The FTIR spectrum of Cu2O shows distinct peaks that correspond to various vibrational modes associated with the material [21]. Around 600 cm−1, this peak can be attributed to the Cu-O stretching vibration, characteristic of Cu2O [40]. The spectrum does not show significant peaks in the higher wavenumber region, which is expected for pure Cu2O, as it lacks organic functional groups [28].
The PLGA-Cu2O-Ext spectrum displays additional peaks, indicating the presence of organic functional groups and interactions between the components. At around 3500–3200 cm−1, a broad peak corresponding to O-H stretching vibrations indicates the presence of hydroxyl groups. At around 3000–2800 cm−1, peaks corresponding to C-H stretching vibrations from -CH3 and -CH2 groups suggest the presence of aliphatic chains [41,42]. At around 1750–1700 cm−1, a peak corresponding to C=O stretching vibrations is observed, which is characteristic of carbonyl groups found in PLGA [43]. At around 1250–1000 cm−1, peaks corresponding to C-O stretching vibrations indicate ester functionalities in PLGA. At around 600 cm−1 [44], the presence of Cu-O stretching vibrations are indicated.
Figure 6 shows nitrogen adsorption–desorption isotherms and corresponding pore size distribution plots (insets) for Cu2O nanoparticles functionalized with two different extracts, labeled as (a) green extract (Cu2O-VE) and (b) orange extract (Cu2O-NE).
Both isotherms exhibit a typical type IV shape according to the IUPAC classification, indicating the presence of mesoporous structures. The hysteresis loops observed at higher relative pressures (P/Po) are characteristic of capillary condensation in mesopores, suggesting the material’s mesoporous nature. The amount of nitrogen adsorbed increases with relative pressure, indicating the progressive filling of mesopores.
The pore size distribution for both samples shows a significant peak in the mesopore range, around 4–10 nm. The peak height and width provide information about the pore volume and uniformity of the pore sizes.
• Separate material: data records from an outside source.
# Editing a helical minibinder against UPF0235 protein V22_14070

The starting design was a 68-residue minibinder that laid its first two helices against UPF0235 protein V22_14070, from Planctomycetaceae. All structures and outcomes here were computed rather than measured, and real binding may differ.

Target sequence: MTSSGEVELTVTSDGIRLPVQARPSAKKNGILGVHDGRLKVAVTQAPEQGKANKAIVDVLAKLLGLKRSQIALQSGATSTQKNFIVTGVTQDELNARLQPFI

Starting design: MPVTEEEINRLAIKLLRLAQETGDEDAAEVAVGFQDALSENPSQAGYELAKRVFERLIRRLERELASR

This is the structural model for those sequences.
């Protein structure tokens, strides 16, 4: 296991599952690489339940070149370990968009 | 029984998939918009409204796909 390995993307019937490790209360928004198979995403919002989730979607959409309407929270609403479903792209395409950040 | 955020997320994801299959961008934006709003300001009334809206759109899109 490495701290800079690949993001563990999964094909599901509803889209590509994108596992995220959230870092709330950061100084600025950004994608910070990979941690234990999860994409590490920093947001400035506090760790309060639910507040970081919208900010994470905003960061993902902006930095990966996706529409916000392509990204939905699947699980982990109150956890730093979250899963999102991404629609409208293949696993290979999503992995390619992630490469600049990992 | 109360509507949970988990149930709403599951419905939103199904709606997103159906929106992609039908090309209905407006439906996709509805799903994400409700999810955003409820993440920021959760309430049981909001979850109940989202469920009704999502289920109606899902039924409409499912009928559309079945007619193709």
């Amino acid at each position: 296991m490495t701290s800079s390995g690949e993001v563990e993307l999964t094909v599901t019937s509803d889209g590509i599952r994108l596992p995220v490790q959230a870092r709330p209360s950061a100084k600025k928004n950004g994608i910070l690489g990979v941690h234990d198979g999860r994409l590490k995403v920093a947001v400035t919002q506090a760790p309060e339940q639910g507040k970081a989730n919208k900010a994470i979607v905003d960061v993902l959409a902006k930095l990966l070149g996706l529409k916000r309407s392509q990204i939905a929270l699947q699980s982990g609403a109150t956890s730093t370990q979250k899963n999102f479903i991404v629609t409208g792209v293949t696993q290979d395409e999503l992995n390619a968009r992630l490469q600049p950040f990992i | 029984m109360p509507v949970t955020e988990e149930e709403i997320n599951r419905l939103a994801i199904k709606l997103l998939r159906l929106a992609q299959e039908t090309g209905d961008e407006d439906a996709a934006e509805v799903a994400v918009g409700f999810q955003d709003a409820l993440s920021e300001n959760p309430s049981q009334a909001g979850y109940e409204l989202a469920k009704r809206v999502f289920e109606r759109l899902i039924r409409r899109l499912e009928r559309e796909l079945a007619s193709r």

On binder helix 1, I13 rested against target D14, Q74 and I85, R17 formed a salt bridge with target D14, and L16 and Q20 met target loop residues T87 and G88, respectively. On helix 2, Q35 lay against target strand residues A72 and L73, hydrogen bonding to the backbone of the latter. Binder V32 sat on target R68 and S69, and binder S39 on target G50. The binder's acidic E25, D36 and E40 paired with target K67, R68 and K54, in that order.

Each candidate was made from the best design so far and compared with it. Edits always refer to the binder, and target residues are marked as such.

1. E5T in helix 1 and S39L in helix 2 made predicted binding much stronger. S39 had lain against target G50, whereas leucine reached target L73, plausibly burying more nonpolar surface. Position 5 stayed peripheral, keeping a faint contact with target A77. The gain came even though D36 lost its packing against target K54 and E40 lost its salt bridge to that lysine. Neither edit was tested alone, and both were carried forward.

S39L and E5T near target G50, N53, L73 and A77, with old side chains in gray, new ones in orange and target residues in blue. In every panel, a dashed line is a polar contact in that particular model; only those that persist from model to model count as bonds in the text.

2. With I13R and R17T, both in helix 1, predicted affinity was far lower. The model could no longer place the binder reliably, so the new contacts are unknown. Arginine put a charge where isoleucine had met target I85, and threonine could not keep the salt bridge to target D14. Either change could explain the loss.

The Cu2O-VE sample (Figure 6a) has a slightly narrower and more pronounced peak compared to the Cu2O-NE sample (Figure 6b), suggesting a more uniform pore size distribution for the green extract functionalized nanoparticles.
Figure 7 shows the release profiles of natural extracts from Cu2O nanoparticles at two different pH levels: 1.5 and 6.9. The figure with Cu2O pH 1.5 shows a control sample with a negligible release. The FN sample shows the highest release rate, reaching about 45%, the FM sample shows a moderate release rate, reaching around 35%, and the FV sample shows the lowest release rate among the experimental samples, reaching around 30% in 24 h.
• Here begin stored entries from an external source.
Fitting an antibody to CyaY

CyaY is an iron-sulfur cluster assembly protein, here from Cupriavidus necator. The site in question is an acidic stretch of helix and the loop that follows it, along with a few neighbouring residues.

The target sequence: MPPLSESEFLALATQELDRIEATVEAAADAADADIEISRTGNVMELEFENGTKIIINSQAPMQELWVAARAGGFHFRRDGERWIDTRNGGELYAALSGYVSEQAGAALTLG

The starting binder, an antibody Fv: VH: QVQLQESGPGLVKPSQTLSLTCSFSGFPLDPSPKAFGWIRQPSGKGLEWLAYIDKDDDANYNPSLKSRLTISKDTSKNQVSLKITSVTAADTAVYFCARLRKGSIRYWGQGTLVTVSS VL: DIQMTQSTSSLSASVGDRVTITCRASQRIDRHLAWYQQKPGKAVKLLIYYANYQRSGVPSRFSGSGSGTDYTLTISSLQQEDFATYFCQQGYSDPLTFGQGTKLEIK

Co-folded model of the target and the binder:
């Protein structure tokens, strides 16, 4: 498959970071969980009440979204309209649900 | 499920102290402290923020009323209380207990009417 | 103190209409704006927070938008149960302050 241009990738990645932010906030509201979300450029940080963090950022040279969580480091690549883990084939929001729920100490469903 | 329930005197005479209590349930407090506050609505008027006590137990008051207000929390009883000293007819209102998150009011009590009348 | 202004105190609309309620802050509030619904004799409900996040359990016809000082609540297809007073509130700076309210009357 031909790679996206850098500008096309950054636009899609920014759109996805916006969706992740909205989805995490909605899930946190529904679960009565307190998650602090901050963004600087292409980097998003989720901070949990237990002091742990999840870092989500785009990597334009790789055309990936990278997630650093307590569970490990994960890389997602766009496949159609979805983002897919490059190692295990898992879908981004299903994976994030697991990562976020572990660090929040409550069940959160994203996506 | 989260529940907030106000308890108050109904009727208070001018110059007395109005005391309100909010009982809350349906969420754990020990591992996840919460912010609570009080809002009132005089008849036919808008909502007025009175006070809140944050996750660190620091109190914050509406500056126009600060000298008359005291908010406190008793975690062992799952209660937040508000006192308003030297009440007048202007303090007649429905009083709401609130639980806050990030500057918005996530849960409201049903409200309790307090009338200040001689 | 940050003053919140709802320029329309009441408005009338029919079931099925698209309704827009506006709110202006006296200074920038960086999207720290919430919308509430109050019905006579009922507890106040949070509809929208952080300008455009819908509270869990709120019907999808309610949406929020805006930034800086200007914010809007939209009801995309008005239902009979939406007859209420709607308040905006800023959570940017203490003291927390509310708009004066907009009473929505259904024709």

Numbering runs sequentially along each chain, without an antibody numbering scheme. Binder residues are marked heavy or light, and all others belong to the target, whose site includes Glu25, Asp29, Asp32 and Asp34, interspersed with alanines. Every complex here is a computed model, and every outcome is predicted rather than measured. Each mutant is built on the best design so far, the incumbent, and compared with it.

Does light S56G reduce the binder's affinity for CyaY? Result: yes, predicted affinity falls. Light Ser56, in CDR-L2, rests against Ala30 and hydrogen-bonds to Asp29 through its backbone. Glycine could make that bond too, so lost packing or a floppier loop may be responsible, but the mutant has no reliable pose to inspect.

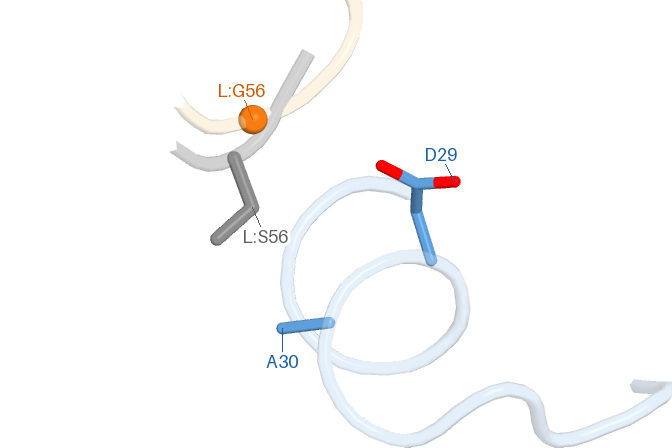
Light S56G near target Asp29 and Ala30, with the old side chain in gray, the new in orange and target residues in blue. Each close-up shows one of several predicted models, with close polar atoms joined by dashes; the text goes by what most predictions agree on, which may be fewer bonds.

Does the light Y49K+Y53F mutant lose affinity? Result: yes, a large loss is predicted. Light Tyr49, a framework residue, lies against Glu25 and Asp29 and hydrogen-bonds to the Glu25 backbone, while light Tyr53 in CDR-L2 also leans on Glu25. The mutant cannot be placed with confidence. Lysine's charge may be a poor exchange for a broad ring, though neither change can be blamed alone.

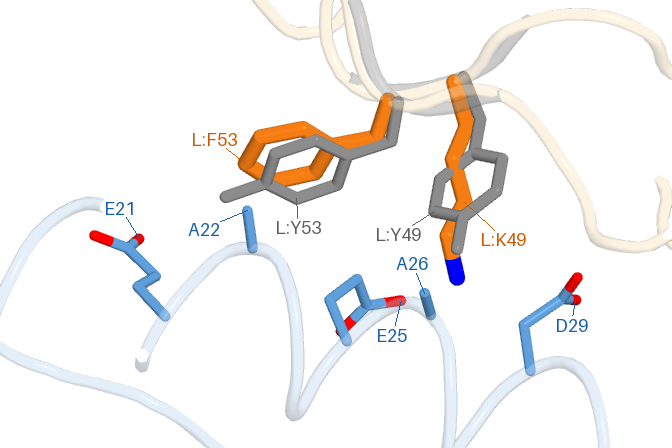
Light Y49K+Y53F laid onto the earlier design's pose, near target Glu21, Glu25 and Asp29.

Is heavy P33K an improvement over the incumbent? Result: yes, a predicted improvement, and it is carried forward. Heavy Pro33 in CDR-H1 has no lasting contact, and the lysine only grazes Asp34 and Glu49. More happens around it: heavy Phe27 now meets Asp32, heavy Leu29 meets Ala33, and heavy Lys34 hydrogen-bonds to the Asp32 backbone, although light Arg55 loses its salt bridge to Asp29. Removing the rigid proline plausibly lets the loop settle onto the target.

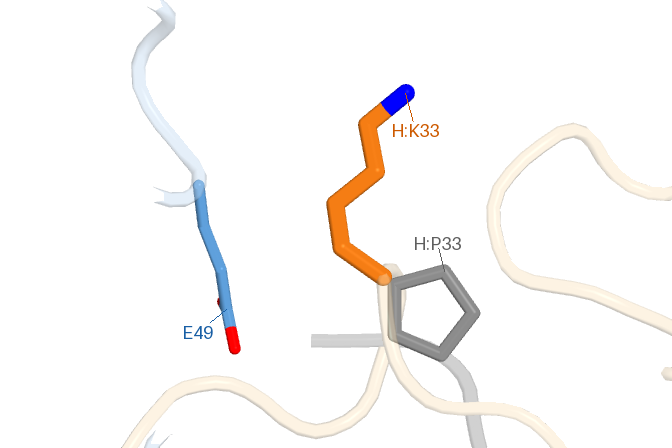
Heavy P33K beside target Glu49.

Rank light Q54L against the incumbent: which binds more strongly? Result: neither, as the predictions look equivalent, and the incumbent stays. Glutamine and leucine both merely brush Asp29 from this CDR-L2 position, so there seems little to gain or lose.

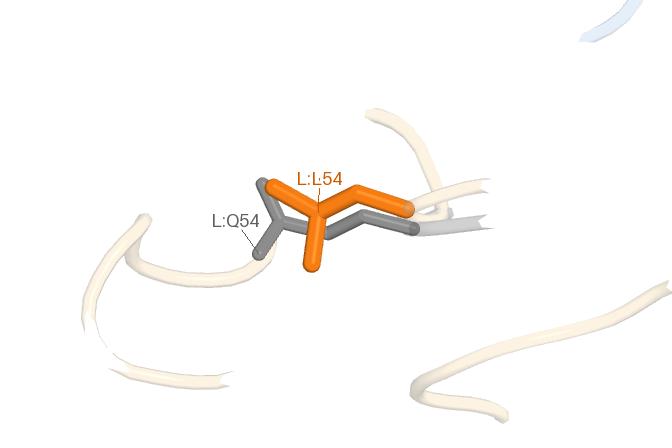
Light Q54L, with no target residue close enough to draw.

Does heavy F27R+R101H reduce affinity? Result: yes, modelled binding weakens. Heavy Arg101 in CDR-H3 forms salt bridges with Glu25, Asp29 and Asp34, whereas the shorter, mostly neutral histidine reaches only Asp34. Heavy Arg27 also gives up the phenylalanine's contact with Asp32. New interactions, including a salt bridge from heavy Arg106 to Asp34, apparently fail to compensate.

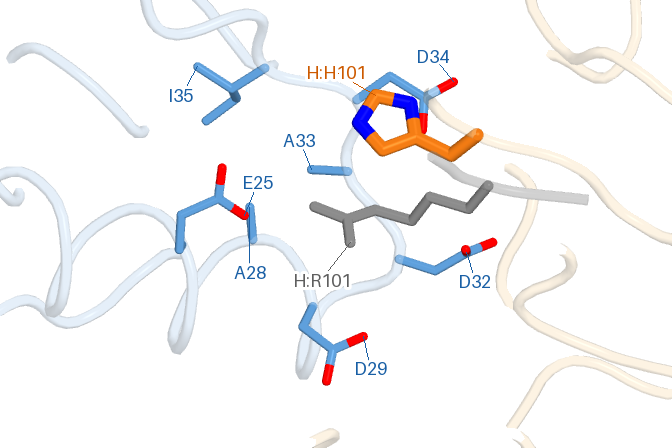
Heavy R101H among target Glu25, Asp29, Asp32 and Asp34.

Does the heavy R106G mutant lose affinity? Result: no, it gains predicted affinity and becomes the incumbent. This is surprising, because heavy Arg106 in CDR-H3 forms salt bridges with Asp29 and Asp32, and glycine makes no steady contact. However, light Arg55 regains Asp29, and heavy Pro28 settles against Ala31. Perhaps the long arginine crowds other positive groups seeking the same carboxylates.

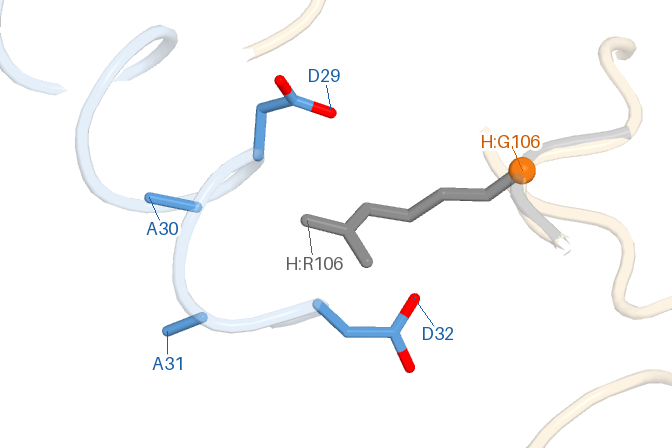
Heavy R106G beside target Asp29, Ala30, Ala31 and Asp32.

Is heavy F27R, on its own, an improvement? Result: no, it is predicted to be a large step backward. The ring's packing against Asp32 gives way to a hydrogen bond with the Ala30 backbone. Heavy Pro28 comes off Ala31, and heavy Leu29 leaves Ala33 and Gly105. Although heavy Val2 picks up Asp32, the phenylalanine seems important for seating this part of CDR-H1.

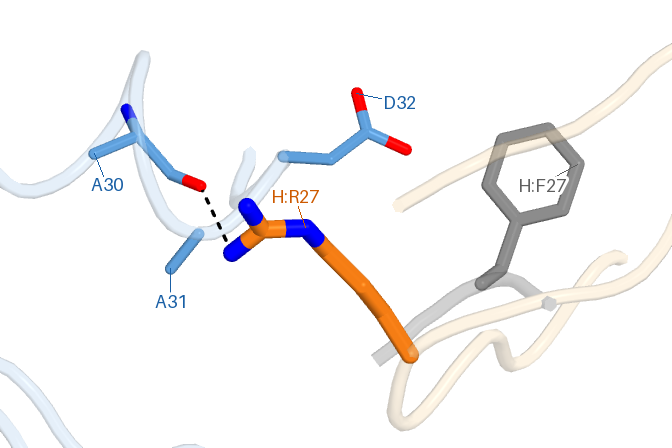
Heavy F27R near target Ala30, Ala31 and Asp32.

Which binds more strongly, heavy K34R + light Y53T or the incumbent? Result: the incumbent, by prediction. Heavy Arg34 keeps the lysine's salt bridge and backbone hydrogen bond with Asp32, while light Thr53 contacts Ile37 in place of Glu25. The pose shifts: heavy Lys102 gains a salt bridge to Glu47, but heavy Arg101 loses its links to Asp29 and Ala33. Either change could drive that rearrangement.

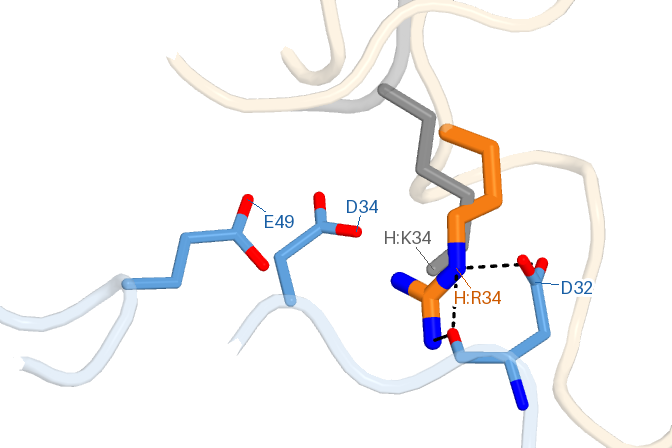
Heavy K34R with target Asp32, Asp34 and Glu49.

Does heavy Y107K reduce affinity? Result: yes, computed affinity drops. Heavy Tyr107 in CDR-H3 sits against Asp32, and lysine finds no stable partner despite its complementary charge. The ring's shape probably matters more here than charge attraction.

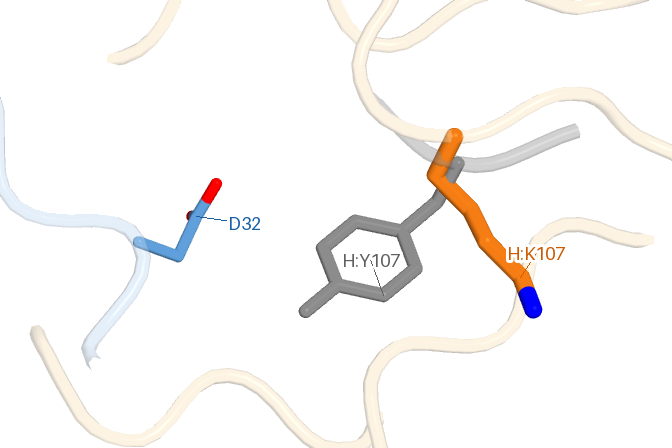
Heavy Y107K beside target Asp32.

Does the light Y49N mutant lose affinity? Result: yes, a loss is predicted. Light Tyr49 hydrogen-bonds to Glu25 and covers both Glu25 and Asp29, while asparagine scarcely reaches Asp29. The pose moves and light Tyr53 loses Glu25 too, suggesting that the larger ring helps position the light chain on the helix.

The highest release rate reaches about 45%. The figure with Cu2O pH 6.9 shows a moderate release rate, reaching around 35%, and this sample shows the lowest release rate among the experimental samples, reaching around 30%; all delivery samples were released in 24 h.
All samples (except the control) exhibit a rapid initial release within the first 5 h, followed by a slower, sustained release up to 24 h. The variation in release rates among FN, FM, and FV suggests different interactions or affinities between the natural extracts and the Cu2O matrix.
The figure with Cu2O pH 6.9 shows a control sample with a negligible release, similar to the acidic pH condition. The FN sample shows a high release rate, reaching about 40%, the FM sample shows a moderate release rate, reaching around 35%, and the FV sample shows a lower release rate, reaching around 30%; all delivery samples were released in 24 h.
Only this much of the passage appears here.